Pertama-tama BPPN tidak bergeser dari keyakinannya bahwa tingkat recovery aset kredit paling tinggi hanya 30 persen. BPPN juga tidak berusaha memperketat prosedur penawaran, agar katakanlah kebocoran bisa ditekan. Maka rasanya sia-sia mengingatkan agar BPPN memenuhi ketentuan yang menetapkan bahwa debitor pemilik tidak dibolehkan membeli asetnya sendiri. Lagi pula secara hitam di atas putih hal itu tidak terjadi, karena di antara BPPN dan para bidder yang jumlahnya 231 itu ada bank, ada pula konsorsium.
Justru dengan mata rantai seperti itu moral hazard bisa dikemas lebih rapi, terlebih-lebih karena tak ada yang berperan sebagai wasit di tengah orang-orang BPPN yang konon dengan lincah ikut bermain. Sedangkan bagi petinggi BPPN sendiri, ke tangan siapa aset itu jatuh dan bagaimana caranya tak lagi penting. Di atas semua itu, hasil PPAK-lah yang utama karena diperlukan untuk menutup lubang defisit pada anggaran belanja negara tahun 2002.

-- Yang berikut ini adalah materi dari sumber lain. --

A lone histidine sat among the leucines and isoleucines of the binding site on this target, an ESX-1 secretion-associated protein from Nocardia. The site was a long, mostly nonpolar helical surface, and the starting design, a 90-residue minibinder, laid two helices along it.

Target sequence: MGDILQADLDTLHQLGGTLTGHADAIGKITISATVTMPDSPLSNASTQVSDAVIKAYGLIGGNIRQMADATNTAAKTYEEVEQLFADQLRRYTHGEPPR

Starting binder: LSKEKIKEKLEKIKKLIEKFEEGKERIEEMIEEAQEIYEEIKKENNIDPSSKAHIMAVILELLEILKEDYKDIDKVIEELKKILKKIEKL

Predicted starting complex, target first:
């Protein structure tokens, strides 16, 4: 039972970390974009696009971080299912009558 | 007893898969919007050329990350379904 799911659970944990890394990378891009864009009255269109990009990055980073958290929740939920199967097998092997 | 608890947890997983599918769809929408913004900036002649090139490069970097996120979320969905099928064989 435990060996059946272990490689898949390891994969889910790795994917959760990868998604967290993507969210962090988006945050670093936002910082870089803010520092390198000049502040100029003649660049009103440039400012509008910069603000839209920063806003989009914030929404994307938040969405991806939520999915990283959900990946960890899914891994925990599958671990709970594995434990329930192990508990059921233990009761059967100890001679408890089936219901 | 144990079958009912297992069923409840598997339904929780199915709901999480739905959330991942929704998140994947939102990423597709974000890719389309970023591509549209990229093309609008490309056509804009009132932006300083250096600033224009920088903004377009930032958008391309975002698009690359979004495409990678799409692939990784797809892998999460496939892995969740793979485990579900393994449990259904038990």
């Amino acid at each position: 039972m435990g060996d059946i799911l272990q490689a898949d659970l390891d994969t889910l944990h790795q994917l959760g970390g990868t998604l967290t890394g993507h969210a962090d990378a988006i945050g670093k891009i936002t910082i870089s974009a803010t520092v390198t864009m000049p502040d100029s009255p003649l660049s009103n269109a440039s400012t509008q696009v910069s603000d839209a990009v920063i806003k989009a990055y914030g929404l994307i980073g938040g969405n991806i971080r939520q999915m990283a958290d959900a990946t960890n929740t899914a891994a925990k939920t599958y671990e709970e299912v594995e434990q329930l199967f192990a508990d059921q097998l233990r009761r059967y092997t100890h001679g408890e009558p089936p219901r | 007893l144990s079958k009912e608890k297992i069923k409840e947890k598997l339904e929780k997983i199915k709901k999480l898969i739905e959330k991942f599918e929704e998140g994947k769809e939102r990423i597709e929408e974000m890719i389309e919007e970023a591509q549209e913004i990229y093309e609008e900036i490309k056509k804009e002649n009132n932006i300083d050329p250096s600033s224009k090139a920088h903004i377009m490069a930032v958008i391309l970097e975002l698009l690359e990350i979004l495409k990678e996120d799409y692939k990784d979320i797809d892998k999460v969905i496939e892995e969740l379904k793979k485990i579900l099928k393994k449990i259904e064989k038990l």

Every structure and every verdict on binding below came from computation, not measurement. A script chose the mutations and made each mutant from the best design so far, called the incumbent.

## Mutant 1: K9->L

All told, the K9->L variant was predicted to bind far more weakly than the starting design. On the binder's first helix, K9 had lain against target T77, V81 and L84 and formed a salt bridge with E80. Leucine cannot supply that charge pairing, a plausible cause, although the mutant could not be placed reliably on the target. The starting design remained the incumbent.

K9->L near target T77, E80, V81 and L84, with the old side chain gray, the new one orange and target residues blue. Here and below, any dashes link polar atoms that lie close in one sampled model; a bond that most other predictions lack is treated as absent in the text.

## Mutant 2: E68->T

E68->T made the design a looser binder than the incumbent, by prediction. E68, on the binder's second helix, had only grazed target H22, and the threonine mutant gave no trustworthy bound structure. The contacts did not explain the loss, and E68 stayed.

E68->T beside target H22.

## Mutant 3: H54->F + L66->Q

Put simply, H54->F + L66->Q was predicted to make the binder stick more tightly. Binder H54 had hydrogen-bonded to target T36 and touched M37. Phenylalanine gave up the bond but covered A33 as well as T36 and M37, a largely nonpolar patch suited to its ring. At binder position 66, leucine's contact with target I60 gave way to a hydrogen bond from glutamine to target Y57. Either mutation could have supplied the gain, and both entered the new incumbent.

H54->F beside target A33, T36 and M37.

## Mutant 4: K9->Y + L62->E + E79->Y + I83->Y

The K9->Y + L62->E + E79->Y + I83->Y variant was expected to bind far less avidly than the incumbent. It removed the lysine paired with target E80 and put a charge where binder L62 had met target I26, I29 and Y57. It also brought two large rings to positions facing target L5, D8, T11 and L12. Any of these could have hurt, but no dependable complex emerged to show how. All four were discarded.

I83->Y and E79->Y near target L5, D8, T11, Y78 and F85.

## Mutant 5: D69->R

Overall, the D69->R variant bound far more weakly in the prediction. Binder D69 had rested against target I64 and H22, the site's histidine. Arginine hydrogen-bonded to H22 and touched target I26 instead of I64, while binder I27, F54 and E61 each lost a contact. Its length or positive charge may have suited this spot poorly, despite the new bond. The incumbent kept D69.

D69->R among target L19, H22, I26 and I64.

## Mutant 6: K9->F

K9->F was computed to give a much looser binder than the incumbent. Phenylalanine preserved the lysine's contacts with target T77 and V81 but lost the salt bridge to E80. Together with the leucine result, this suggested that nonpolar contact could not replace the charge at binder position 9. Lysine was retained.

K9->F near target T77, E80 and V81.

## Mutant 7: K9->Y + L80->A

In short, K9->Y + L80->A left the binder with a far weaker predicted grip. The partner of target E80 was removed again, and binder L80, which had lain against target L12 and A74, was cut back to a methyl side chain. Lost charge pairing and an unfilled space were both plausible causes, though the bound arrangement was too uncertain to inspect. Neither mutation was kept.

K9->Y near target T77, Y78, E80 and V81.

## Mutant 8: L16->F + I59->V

Ketika pekan lalu hasil PPAK dinyatakan mencapai Rp 24,5 triliun—berarti 25 persen dari target—jelaslah betapa klop perhitungan BPPN dan juga betapa piawai lembaga itu mengaturnya. Namun, bak kata pepatah, "Tak ada gading yang tak retak." Soalnya, di sela-sela sukses 25 persen itu, tersisip kejanggalan dan keganjilan. Kejanggalan terjadi karena ada penawar yang menarik diri, lalu digantikan oleh penawar lain, yang kemudian juga menarik diri. Tiba pada penawar ke-4, harga aset sudah anjlok Rp 220 miliar. Kasus seperti ini terjadi beberapa kali dan negara dirugikan sampai Rp 500 miliar. Sedangkan yang disinyalir sebagai keganjilan adalah jatuhnya aset kepada pemilik asal yang notabene belum melunasi utangnya ke BPPN. Yang juga mencolok adalah tipisnya selisih antara harga dasar dan harga yang diajukan pihak penawar.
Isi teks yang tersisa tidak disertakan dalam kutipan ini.